Policy Dialogue in DRC Highlights Difficulty Measuring Food Insecurity

September 6, 2011
by Marcia MacNeil

On August 31st, IFPRI researchers gathered in Kinshasa with national policymakers and policy advisors, representatives from donor organizations and NGOs, and Congolese experts from academia and research institutions at a high level Policy Dialogue to discuss the state of nutrition and food security in the Democratic Republic of the Congo (DRC) and ways to improve it.

Specifically, the Dialogue highlighted that unreliable and/or missing data on the nature and the intensity of the problem is hindering efforts to fight it.

The DRC has been exposed for decades to severe food insecurity. With low agricultural productivity and 80 percent of the population living on less than $1 a day, it is difficult for Congolese to purchase food. The food that is available does not meet their nutritional needs: more than half of the population is protein deficient and more than 80 percent have iron or zinc deficiency.

Policies and strategies to promote smallholder agricultural production; increase agricultural research, innovation, and extension; develop safety nets; and improve transportation routes to markets may help lift the country out of extreme food insecurity.
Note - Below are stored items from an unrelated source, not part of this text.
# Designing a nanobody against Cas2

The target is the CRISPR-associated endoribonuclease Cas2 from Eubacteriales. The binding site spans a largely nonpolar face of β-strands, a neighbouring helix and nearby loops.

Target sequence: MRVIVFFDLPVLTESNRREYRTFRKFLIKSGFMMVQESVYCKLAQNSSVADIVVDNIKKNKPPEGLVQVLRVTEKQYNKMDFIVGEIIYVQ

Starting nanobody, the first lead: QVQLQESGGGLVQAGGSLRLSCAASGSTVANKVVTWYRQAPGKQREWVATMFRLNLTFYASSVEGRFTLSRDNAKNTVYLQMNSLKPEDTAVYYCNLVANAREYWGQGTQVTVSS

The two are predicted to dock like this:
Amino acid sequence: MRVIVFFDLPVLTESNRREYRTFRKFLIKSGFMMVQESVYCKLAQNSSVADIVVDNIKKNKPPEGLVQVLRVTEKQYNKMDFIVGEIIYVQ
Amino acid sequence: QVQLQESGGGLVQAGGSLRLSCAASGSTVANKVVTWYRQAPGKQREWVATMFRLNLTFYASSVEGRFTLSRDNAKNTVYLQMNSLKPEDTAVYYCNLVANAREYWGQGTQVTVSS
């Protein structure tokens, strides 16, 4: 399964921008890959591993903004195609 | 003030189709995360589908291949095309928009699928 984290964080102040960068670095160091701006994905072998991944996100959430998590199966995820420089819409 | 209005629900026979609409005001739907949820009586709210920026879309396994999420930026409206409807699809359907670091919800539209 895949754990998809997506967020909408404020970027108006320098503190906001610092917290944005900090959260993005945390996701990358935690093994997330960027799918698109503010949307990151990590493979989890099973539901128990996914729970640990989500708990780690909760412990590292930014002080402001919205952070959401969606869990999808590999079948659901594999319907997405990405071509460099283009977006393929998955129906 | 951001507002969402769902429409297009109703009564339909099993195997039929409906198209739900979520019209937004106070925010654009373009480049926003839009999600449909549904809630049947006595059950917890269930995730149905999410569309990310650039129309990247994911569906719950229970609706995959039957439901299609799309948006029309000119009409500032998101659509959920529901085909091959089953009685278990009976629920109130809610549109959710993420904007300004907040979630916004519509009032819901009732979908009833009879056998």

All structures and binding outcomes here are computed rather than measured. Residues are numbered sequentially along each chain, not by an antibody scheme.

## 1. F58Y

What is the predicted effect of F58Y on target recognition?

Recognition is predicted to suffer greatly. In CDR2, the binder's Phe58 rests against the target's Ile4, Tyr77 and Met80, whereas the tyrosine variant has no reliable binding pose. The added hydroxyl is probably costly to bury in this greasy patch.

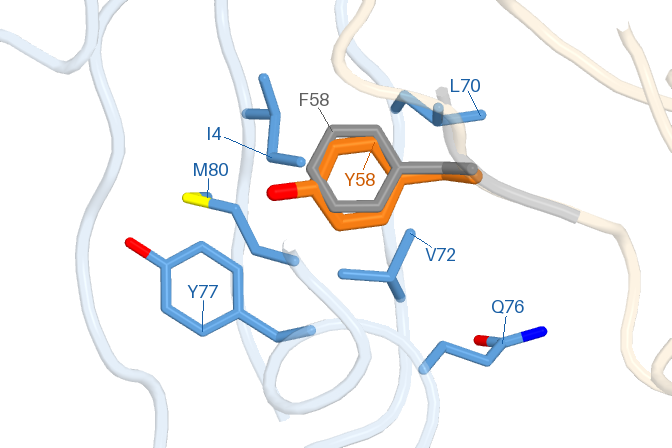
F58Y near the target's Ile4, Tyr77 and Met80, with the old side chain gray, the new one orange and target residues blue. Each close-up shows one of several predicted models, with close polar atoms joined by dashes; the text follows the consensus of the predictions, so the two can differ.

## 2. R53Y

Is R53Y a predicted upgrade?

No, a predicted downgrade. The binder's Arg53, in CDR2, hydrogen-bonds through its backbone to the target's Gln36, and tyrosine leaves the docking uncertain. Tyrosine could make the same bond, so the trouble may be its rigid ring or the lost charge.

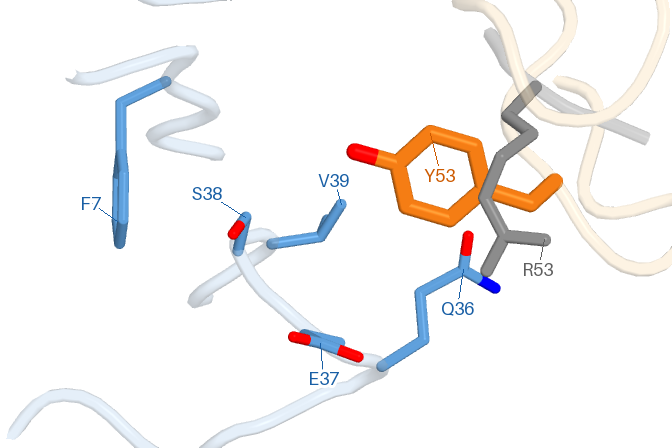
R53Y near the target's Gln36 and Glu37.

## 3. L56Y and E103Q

However, because policymakers and policy advisors do not have reliable statistics they cannot implement effective, targeted policies and strategies.

To solve this “dual” food security program, Dialogue participants recommended:

  • putting in place an integrated statistical information system,
  • strengthening human and institutional capacity in data collecting,
  • ensuring adequate financing of data collecting institutions,
  • re-launching agricultural and household consumption surveys, and
  • following standard data collecting procedures and methods.